Lafave case adds to 'Today' show buildup
When Meredith Vieira debuts Wednesday in the spot vacated by Katie Couric, the show will include an interview with the former Tampa teacher.
By ERIC DEGGANS
Published September 8, 2006
If you had any doubt that the Debra Lafave case remains an attention-getting subject nationwide, consider this: Today show anchor Matt Lauer's interview with the former Greco Middle School teacher who seduced a 14-year-old student will air Wednesday, one of the biggest days in the program's recent history.
That's when Meredith Vieira joins Lauer, Ann Curry and Al Roker as the replacement for Katie Couric. And to hear Lauer tell it, his interview with Lafave - to be featured in a five-minute Today segment and an hourlong Dateline NBC special at 8 p.m. Wednesday - is worth the featured status.
"I don't really know what people are expecting to see from Debra Lafave," Lauer said in a conference call Thursday. "Are they expecting to see someone who is the devil? I don't think you'll see that. I think you see someone who clearly is mixed up, who is clearly willing to admit that she made a horrendous mistake and is willing to accept the consequences for it."
Lauer and Vieira, also part of the conference call, touched on a wide range of topics during the hourlong chat. But what drew the most emotion from Vieira was questions about the coverage of Couric's CBS Evening News debut Tuesday, specifically, an explosion of stories about a network publicist retouching a photo to make her look slimmer and reviews that noted what she wearing.

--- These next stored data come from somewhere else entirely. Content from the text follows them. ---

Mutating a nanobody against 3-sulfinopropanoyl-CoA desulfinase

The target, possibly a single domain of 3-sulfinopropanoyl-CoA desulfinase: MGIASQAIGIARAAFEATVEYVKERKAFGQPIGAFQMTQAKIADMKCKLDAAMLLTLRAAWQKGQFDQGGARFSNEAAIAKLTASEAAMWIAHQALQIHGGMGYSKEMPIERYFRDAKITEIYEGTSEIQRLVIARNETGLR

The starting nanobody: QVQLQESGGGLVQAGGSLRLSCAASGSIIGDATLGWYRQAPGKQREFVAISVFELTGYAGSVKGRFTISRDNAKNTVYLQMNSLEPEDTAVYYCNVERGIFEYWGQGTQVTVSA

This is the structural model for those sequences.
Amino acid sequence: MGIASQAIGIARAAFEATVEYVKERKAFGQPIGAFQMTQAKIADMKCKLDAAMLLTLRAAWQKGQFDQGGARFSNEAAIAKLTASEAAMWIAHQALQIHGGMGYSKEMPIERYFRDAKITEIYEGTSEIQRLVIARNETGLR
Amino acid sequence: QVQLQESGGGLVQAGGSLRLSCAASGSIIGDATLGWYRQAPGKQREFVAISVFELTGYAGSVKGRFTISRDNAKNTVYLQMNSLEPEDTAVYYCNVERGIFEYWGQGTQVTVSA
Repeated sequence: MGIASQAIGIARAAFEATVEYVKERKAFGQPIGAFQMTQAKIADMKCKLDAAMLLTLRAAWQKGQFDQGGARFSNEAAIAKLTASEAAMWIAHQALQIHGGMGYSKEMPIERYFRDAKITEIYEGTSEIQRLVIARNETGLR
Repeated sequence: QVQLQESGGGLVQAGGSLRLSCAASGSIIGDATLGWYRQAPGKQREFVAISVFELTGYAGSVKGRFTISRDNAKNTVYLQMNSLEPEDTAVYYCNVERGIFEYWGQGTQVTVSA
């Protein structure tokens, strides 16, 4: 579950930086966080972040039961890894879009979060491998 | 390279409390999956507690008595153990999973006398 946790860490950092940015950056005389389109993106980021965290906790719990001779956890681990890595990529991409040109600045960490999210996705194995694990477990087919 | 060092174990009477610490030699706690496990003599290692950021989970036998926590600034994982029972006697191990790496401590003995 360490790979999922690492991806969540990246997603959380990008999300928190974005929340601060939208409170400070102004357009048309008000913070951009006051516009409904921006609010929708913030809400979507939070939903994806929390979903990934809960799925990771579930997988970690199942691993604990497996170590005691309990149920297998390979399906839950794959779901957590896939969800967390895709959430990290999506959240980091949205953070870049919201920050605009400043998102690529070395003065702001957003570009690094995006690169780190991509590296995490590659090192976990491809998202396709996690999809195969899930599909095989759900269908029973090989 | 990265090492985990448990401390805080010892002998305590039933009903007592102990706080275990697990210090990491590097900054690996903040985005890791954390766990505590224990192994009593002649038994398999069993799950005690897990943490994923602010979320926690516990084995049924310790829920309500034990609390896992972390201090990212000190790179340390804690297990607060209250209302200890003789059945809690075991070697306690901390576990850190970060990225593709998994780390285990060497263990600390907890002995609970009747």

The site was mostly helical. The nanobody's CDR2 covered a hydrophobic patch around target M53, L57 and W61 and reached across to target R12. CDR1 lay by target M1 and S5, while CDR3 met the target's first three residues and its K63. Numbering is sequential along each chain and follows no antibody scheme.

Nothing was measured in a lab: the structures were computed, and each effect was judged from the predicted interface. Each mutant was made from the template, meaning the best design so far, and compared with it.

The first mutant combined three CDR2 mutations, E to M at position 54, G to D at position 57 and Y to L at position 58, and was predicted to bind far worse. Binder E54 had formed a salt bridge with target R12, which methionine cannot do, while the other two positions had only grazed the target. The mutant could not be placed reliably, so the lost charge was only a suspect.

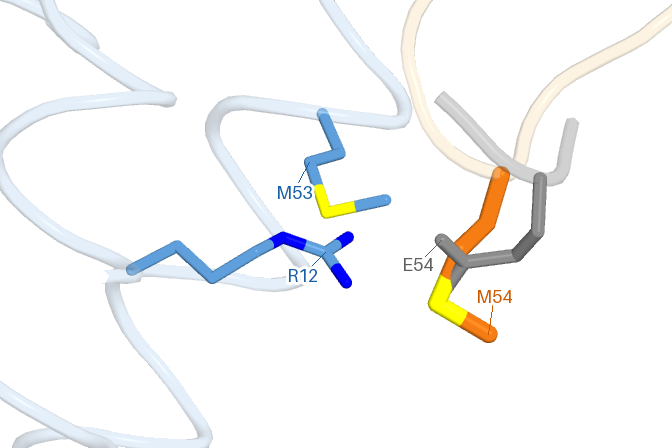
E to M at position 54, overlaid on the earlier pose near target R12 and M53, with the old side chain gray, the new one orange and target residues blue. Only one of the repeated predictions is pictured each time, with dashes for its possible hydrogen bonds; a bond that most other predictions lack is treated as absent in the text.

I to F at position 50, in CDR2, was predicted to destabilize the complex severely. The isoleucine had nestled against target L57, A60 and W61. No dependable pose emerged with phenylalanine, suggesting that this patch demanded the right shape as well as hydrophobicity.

"That's one of those moments, as a woman in the business - I'm 52; I don't ever hide that - where you think you've made so much progress, and yet, you're constantly taking these little steps back," Vieira said. "They're almost like little jabs to remind you who you are, sometimes. ... Maybe as a woman I have a chip on my shoulder when I see those things ... because I suddenly feel sexism in the room again."
The anchors and NBC executives were tight-lipped about details of Vieira's debut, which will feature a new set (an NBC executive called it "elegant, bright, modern"), where they performed a mock opening half-hour this week to prepare.
A JOLT OF REALITY: Speaking with reporters during a conference call Thursday, Survivor host Jeff Probst was effusive about how this season's highly diverse cast, which will start the competition in teams segregated by race and ethnicity, energized the reality show in its 12th season.
"We started looking at these people saying, 'Wow. We have fresh points of view again,' " said Probst, a self-described "white guy from Wichita (Kansas)" who learned a lot about cultural differences during the show.
So does that mean all those critics who said Survivor should have had more diverse casts from the beginning - including this critic - were right? And why did it take producers so long to try to make the show more ethnically diverse?
Probst didn't really answer that question, but he did explain why some contestants of color have seemed stereotypical.
"If you have a season and you only have one black guy and everybody else is white . . . if that black guy doesn't perform, or that black guy can't swim, or if that black guy quits, it's like a beacon screaming, 'Oh you're portraying a stereotype,' " he said. "But if you looked across the board at all of the (jerks) we've had on the show who are white . . . you could draw a list that would probably equal out."
The picture Probst painted indirectly was of a program at a crossroads as producers went to plan the new season five months ago.
Major advertisers including General Motors, Home Depot and Procter & Gamble had already told the network they would not be advertising with the show. And the show had suffered from competing with ABC's popular Dancing With the Stars.
According to Probst, producers decided to focus on the one thing they had been most criticized for: a lack of diversity. Their strategy of splitting up teams by race and ethnicity came only after they noticed the ethnic pride of many contestants in their newly diverse contestant pool, Probst said.
Because 85 percent of the people who apply to the show are white, producers had to embark on their most extensive casting process ever to find 20 contestants split evenly among white people, black people, Hispanics and Asian-Americans. They even called a woman who was crowned Miss Koreatown in Seattle during the 1990s, Probst said.
"I was excited every day, because for the first time in a long time, I didn't know what was going to happen," he said. "It was enormously exciting to be vulnerable again."